• [ABOUT THIS EXERCISE]: Reproduce exactly, and only, the lines below from the one containing "Student: How does" through the one containing "Tutor: It rises, and".

• [INFORMATION]:
↓↓↓

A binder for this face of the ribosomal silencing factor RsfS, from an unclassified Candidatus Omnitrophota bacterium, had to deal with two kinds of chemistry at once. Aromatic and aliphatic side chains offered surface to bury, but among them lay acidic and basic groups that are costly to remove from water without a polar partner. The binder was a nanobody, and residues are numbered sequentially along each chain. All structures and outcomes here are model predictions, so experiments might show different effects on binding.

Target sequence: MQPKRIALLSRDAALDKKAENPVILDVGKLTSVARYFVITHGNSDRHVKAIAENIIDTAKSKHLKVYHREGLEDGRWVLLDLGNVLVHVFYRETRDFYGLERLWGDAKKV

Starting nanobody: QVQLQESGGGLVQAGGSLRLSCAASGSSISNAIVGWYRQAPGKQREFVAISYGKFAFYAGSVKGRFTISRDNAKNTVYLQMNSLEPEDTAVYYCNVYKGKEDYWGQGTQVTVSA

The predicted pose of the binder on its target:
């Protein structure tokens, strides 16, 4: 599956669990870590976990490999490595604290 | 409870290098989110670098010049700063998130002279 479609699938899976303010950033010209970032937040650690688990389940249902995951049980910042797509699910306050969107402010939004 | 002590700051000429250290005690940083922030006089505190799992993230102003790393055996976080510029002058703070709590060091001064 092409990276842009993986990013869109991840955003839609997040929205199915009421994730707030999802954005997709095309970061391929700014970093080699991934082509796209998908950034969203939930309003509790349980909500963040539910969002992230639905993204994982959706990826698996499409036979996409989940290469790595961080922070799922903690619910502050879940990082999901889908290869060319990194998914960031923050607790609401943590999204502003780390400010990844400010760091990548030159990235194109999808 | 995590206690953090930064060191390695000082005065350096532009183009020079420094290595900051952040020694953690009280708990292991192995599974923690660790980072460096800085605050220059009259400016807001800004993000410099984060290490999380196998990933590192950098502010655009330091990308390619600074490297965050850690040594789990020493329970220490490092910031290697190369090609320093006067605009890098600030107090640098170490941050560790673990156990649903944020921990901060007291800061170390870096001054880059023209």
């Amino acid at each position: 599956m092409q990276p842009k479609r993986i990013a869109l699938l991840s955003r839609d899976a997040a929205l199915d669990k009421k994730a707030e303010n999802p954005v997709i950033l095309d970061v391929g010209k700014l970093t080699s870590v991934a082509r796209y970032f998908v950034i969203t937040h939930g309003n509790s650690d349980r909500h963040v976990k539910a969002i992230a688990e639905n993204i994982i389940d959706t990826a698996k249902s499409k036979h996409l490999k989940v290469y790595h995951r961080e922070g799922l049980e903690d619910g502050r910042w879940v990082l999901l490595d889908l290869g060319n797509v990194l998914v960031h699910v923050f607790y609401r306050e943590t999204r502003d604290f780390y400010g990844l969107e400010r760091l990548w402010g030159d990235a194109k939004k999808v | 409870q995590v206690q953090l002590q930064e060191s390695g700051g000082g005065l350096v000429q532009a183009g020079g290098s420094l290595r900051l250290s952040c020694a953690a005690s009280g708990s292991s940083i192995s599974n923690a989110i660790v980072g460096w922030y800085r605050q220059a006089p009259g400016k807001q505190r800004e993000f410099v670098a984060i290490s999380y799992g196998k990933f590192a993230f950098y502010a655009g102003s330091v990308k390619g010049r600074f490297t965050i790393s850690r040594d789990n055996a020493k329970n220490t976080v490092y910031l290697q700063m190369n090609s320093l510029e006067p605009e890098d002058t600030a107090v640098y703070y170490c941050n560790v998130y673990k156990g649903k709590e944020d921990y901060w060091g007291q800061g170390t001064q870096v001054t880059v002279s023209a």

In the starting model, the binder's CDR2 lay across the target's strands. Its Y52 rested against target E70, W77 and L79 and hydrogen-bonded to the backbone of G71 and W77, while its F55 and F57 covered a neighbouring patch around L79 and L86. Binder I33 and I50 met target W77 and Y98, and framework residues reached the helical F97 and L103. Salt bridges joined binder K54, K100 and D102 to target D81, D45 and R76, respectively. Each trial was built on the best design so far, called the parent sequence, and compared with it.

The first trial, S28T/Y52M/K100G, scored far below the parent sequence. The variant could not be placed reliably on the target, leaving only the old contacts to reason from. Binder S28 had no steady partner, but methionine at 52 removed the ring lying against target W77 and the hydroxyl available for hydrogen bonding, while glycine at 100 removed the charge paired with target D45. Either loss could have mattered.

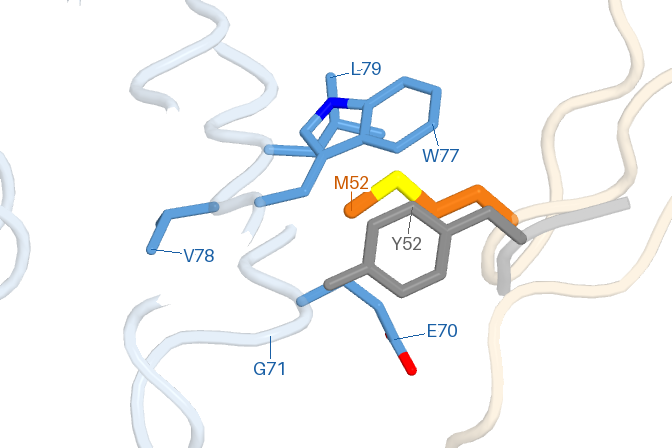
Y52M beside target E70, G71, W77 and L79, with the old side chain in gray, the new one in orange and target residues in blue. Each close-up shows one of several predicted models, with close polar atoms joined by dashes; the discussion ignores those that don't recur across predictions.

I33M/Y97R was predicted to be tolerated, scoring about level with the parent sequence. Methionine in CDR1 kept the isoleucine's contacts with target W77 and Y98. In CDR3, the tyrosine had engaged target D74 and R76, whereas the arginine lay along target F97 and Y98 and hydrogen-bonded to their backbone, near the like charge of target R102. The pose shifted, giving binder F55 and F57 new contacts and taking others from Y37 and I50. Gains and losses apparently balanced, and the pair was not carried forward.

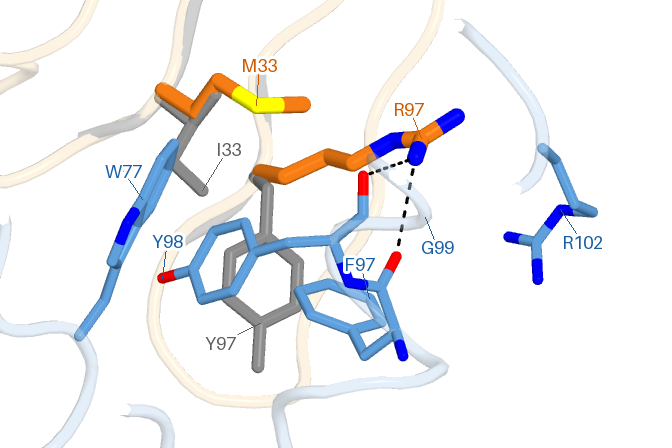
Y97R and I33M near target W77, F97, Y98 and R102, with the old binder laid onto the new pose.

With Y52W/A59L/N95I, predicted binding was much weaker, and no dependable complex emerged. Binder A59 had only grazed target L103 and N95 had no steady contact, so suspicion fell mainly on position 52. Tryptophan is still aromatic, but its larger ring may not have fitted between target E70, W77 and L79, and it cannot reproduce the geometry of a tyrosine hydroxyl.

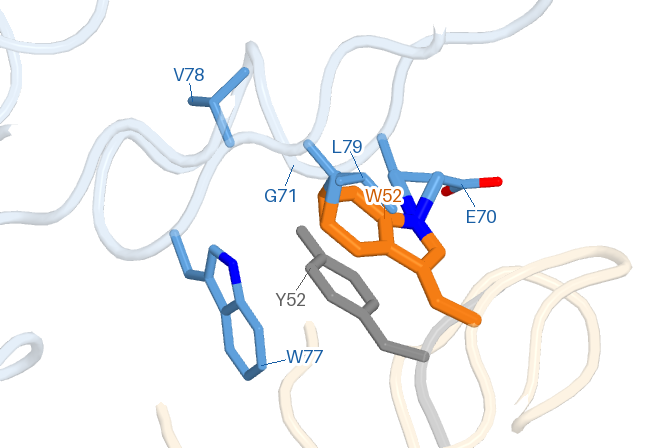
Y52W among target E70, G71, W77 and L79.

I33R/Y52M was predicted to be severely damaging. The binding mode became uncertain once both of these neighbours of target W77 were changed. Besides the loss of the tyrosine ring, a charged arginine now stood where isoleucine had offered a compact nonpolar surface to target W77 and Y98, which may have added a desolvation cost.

↑↑↑
↓↓↓

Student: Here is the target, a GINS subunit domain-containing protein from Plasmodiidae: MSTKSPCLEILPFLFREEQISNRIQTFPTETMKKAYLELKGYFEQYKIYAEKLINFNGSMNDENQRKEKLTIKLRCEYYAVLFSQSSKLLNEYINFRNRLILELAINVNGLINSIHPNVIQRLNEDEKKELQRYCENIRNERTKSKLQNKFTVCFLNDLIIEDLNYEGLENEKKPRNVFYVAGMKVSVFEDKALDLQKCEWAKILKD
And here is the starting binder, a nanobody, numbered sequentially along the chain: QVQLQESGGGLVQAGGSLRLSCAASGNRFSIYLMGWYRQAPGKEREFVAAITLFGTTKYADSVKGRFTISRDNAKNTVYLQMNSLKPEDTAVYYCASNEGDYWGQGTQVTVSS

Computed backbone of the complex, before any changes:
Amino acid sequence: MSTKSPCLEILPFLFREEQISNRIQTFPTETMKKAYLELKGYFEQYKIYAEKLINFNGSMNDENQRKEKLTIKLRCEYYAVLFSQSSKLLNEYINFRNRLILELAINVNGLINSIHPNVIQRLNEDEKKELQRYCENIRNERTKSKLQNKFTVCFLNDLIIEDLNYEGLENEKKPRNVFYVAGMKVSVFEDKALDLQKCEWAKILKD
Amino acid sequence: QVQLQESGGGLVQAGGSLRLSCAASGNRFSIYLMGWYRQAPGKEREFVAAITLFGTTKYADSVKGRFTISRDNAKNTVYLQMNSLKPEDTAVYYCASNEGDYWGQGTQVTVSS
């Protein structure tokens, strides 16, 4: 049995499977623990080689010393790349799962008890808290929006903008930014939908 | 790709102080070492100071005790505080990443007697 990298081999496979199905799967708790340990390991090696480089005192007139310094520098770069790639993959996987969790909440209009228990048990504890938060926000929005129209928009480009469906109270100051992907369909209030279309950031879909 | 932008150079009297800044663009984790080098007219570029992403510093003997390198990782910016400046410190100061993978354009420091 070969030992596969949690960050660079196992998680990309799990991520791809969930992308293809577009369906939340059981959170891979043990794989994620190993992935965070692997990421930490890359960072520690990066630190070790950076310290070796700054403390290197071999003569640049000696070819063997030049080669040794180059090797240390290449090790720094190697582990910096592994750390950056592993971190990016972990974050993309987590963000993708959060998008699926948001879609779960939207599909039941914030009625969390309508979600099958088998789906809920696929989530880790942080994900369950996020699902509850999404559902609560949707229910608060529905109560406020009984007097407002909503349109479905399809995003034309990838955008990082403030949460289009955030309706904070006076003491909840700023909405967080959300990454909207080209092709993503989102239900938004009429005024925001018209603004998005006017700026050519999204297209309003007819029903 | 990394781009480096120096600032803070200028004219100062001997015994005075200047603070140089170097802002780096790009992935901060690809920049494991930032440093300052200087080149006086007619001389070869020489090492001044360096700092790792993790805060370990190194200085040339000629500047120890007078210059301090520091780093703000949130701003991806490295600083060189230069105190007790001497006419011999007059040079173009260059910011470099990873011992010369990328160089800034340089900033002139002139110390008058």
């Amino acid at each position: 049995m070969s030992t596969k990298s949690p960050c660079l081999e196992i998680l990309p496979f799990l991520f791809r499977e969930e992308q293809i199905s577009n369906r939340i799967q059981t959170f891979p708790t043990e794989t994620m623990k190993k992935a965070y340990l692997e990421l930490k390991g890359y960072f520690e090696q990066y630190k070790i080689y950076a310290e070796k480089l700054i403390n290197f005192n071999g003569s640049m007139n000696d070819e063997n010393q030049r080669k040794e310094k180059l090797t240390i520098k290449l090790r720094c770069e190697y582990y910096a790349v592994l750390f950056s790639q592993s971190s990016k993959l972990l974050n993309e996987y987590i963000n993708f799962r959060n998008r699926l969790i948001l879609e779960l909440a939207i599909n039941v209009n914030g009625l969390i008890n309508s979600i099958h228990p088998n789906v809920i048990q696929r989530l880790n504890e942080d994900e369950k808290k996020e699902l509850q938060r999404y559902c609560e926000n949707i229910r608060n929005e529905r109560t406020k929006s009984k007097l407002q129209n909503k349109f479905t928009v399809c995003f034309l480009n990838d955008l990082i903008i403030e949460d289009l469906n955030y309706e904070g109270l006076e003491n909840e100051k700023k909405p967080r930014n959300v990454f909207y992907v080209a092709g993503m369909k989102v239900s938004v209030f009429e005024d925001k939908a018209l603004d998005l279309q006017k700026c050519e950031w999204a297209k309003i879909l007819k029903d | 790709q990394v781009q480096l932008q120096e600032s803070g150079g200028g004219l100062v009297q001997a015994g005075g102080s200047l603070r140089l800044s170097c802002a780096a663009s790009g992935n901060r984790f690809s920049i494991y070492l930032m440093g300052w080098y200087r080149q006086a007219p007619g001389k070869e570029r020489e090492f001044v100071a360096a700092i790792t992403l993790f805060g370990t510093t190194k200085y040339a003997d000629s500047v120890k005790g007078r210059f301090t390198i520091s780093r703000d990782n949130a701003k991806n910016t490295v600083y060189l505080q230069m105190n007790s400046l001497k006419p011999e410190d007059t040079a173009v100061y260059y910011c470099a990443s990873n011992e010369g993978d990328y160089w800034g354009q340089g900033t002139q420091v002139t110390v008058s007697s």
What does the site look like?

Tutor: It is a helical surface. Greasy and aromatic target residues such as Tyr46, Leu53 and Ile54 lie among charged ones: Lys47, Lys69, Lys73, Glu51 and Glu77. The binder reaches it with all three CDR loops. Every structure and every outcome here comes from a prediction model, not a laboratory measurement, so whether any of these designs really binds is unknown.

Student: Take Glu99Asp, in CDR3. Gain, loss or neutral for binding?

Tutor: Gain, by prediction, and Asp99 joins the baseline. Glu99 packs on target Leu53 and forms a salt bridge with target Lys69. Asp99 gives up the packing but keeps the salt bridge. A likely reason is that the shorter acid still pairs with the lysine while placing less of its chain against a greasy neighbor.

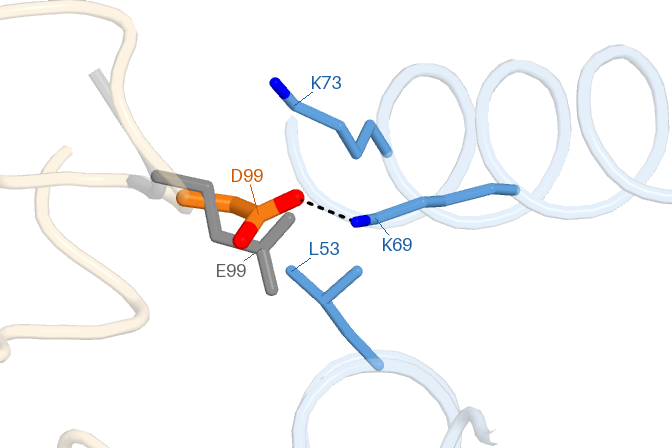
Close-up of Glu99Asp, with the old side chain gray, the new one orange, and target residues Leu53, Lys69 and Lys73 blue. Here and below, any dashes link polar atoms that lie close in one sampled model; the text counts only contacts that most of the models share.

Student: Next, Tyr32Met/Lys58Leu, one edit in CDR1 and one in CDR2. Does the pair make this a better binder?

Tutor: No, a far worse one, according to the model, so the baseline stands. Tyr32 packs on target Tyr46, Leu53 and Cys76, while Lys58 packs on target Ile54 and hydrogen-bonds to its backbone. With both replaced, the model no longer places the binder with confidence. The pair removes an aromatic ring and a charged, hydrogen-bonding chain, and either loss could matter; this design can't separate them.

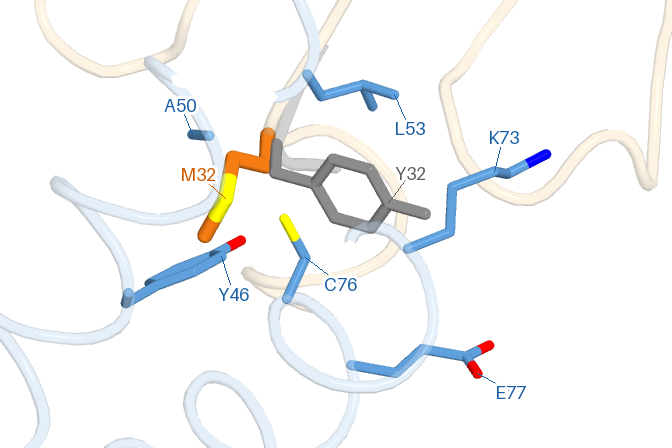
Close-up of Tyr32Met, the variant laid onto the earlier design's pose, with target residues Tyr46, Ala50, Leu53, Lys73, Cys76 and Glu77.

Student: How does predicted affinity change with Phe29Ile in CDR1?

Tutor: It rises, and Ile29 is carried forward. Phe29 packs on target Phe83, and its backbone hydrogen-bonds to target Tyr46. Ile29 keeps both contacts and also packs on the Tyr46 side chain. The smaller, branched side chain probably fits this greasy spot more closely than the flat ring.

↑↑↑
↓↓↓

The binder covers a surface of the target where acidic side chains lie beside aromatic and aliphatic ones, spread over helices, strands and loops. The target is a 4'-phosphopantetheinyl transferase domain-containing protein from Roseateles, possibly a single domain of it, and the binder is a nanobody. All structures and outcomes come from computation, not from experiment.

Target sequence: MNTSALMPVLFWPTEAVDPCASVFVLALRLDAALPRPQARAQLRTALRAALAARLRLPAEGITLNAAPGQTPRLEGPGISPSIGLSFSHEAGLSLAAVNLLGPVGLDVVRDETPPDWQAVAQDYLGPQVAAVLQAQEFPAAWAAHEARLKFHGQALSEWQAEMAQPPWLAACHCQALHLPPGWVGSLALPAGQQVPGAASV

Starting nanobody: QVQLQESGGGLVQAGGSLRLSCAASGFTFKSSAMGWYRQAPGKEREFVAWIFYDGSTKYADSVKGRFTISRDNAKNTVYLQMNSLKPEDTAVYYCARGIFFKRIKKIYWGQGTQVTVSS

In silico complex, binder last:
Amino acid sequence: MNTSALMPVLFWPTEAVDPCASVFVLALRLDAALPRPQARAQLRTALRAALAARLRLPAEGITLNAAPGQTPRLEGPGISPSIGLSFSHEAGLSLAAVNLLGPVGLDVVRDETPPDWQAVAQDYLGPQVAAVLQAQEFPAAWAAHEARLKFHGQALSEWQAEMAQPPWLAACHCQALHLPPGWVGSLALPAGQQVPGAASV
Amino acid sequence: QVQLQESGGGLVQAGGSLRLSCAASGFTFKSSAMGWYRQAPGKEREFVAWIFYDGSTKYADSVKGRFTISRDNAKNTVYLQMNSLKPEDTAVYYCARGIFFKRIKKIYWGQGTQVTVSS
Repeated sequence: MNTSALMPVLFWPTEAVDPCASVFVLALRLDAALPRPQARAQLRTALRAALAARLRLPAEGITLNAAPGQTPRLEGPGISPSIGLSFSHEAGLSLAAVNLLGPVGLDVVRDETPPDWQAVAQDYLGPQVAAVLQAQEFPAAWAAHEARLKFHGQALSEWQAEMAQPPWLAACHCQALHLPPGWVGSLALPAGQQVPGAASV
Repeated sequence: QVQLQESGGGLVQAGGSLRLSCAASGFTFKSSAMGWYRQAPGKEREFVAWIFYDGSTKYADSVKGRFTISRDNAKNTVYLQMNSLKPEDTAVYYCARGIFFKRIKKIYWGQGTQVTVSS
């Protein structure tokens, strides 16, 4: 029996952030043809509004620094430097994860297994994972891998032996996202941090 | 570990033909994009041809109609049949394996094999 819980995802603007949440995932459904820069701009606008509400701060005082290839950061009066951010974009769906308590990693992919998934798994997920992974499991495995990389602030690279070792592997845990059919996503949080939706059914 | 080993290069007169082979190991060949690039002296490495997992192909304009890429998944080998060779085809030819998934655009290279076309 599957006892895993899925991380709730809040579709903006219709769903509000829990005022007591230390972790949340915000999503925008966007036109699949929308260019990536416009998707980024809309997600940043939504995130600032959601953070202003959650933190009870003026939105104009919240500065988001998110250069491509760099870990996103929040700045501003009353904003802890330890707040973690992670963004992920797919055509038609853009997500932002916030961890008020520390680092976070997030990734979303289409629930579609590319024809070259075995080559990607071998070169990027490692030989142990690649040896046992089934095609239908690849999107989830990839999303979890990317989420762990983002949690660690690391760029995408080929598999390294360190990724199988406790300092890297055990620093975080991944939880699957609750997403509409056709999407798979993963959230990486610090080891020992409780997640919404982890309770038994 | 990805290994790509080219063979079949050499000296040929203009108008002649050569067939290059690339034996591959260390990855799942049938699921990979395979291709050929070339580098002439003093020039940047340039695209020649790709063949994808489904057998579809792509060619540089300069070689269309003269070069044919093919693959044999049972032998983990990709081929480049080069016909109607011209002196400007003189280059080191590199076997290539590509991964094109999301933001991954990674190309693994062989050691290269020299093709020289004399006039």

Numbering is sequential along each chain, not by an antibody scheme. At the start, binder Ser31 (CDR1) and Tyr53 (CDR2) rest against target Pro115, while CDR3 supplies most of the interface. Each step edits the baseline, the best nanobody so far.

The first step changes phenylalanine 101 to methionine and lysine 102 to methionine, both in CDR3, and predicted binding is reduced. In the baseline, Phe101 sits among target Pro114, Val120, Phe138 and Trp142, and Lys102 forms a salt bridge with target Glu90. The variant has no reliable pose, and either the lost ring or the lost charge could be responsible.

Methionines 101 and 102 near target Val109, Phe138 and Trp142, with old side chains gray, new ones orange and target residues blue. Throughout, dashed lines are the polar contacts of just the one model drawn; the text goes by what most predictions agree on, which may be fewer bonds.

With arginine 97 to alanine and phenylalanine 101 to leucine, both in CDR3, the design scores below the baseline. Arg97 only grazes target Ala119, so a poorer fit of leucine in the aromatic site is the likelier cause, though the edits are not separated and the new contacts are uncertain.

↑↑↑

• [RESULT FOR THIS TASK]:
Student: How does predicted affinity change with Phe29Ile in CDR1?

Tutor: It rises, and Ile29 is carried forward. Phe29 packs on target Phe83, and its backbone hydrogen-bonds to target Tyr46. Ile29 keeps both contacts and also packs on the Tyr46 side chain. The smaller, branched side chain probably fits this greasy spot more closely than the flat ring.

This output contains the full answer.